Group health insurance is the health policy that is bought by the employer and offered to the employees and their eligible family members. The employer and the employees share the cost of the premium. The employer chooses the plans for the employees. When choosing the group insurance, employers must contribute a minimum percentage of the plan premium. It is one of the beneficial perks offered by employers. There are plans where the employers contribute to the plans, in full. This is, however, depends on the employer and the organization.

How it works

Many individuals cannot afford a decent health insurance plan, and the group health insurance plans offered by the employers are cheaper. This lets them get covered for various illnesses from a wide network of providers. Many people are under the assumption that group insurance offered by employers is not sufficient. On the contrary, one has to understand that the risk is covered for a huge group, where the insurer has a lower risk. For instance, in a company of 2000 people, only 50 to 60 may use the insurance per month for simple ailments, and 10 to 20 per year for serious ailments. But the premium of 2000 people is guaranteed per year to the insurer. So, the risk is spread over a group rather than a single person. The insurance company does this by analyzing the risk factor of every member listed in the plan. The risk factor of everyone is merged to come up with the premium for the entire group per year.


What to expect

Every company that has more than 50 full-time employees must offer group health insurance to the employees. The plans include the following benefits:

  1. Hospitalization: Coverage for hospitalization, room charges, doctor visits, nursing charges are covered. A few insurance plans also offer 30 days pre-hospitalization cover, and 60 days post hospitalization cover.
  2. Nominees: The group insurance plans also cover the dependents of the employees. So, there is no need to buy individual coverage for the family members.
  3. Domiciliary hospitalization: Certain group insurance plans cover domiciliary hospitalization. This is a case where the patient would not be able to be moved to the hospital and need to get treated at home.
  4. Daycare procedure: Insurance plans offer cover for hospitalization if only hospitalized for 24 hours. Group insurance plans let you get covered for hospitalization that is less than 24 hours.
  5. Cashless hospitalization: When you go to the network hospitals that are listed under the insurance company, you need not make any payment upfront.

Group health insurance plans have their exclusion policies. Usually, the pre-existing conditions are not covered. A few also allow them to be covered after a waiting period. Dental and vision treatments are not covered under group health plans. Alternative medicine treatments, self-inflicted injuries, and replacement surgeries are not covered under these plans.

Do you still need an individual insurance plan?
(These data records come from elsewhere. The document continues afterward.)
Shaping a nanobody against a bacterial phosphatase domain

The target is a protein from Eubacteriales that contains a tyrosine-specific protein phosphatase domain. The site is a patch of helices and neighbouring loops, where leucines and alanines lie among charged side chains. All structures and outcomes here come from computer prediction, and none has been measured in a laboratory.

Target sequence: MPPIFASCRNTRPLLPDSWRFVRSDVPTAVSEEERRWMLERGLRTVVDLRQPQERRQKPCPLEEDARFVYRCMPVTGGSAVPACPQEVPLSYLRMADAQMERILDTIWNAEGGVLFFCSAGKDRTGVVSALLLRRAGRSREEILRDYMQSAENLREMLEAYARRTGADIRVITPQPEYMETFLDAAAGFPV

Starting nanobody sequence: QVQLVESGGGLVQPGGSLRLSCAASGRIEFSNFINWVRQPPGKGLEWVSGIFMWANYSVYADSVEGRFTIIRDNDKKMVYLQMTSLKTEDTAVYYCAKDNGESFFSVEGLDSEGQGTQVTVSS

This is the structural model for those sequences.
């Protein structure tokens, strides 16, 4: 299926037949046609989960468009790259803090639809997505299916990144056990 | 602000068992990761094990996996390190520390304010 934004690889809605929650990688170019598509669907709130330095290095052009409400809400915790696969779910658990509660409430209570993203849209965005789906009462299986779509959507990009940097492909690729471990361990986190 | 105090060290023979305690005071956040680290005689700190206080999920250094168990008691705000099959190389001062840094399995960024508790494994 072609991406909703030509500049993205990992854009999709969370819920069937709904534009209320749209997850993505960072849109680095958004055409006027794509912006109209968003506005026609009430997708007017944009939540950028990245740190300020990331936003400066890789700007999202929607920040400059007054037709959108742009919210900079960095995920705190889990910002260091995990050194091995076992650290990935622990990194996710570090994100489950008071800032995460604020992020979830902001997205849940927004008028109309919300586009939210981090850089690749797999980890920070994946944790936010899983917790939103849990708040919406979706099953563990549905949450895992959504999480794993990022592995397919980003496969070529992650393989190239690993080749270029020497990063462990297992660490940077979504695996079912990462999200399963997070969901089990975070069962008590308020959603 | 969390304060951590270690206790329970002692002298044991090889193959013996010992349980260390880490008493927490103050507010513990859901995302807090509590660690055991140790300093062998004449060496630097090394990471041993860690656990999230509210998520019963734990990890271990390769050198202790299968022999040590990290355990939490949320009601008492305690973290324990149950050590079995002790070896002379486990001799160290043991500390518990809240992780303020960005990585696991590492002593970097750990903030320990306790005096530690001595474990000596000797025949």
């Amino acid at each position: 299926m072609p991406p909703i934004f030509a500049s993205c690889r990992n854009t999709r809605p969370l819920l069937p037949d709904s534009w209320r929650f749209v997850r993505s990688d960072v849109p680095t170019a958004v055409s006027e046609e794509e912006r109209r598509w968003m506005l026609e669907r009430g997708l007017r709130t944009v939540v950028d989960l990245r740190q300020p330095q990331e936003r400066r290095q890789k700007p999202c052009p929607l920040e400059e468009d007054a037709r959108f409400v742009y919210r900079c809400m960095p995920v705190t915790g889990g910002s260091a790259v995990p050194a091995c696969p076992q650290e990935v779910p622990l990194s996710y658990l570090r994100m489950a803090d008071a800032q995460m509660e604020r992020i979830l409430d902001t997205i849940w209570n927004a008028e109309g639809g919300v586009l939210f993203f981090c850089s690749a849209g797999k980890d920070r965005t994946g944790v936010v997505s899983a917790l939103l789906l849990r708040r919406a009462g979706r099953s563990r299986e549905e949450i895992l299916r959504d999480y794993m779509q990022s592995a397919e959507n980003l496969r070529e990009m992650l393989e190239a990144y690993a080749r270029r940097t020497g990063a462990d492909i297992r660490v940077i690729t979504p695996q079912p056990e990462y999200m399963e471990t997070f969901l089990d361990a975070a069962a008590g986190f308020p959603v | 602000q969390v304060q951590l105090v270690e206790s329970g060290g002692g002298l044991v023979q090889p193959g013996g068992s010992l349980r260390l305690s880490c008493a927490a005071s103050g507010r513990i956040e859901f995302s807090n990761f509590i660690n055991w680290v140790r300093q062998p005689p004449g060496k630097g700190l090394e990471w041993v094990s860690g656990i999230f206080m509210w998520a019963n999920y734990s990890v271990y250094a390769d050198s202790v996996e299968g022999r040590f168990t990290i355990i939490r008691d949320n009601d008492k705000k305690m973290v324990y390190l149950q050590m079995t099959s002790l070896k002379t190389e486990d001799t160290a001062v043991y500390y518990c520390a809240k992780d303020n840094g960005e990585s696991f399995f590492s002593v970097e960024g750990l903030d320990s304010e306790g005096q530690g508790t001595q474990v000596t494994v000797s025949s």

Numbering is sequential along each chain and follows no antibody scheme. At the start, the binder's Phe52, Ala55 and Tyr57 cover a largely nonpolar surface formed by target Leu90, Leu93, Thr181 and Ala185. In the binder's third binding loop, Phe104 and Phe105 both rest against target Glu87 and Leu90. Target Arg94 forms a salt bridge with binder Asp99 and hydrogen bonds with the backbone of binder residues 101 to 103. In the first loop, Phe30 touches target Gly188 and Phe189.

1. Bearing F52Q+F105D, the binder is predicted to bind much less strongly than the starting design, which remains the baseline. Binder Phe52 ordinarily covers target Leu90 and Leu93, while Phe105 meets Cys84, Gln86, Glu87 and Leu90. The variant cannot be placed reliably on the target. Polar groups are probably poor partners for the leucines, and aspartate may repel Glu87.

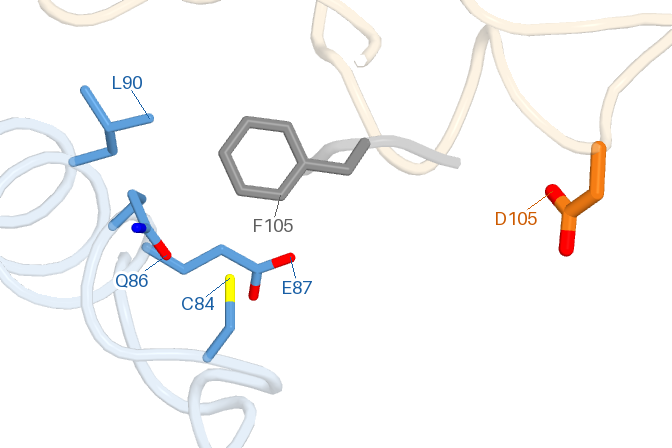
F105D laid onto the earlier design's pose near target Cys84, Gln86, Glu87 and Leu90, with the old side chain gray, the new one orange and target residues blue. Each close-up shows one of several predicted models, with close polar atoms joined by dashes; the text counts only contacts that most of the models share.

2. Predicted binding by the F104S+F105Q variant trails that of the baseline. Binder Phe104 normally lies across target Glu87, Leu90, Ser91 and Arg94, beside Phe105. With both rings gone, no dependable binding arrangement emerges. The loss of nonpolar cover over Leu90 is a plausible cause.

When you opt for the group health plan to be your primary health insurance, then you can find them cheaper. Your employer would pay a part of the premium. There are no medical check-ups required. On the contrary, with the individual plans, there are certain medical tests to be undergone. The positive side is that the individual plans can be customized to suit the requirements of the individual. Even if you have a group health plan, it is necessary to go for an individual plan. This is because you would be covered only until you are employed. The plans would cease to be valid when you are out of the services of the employer. Until your new employer offers you the new plan, you need to wait.

The employers, too, are benefited much from the group health insurance. They can claim tax exemptions, and the employees are satisfied. This can increase their productivity.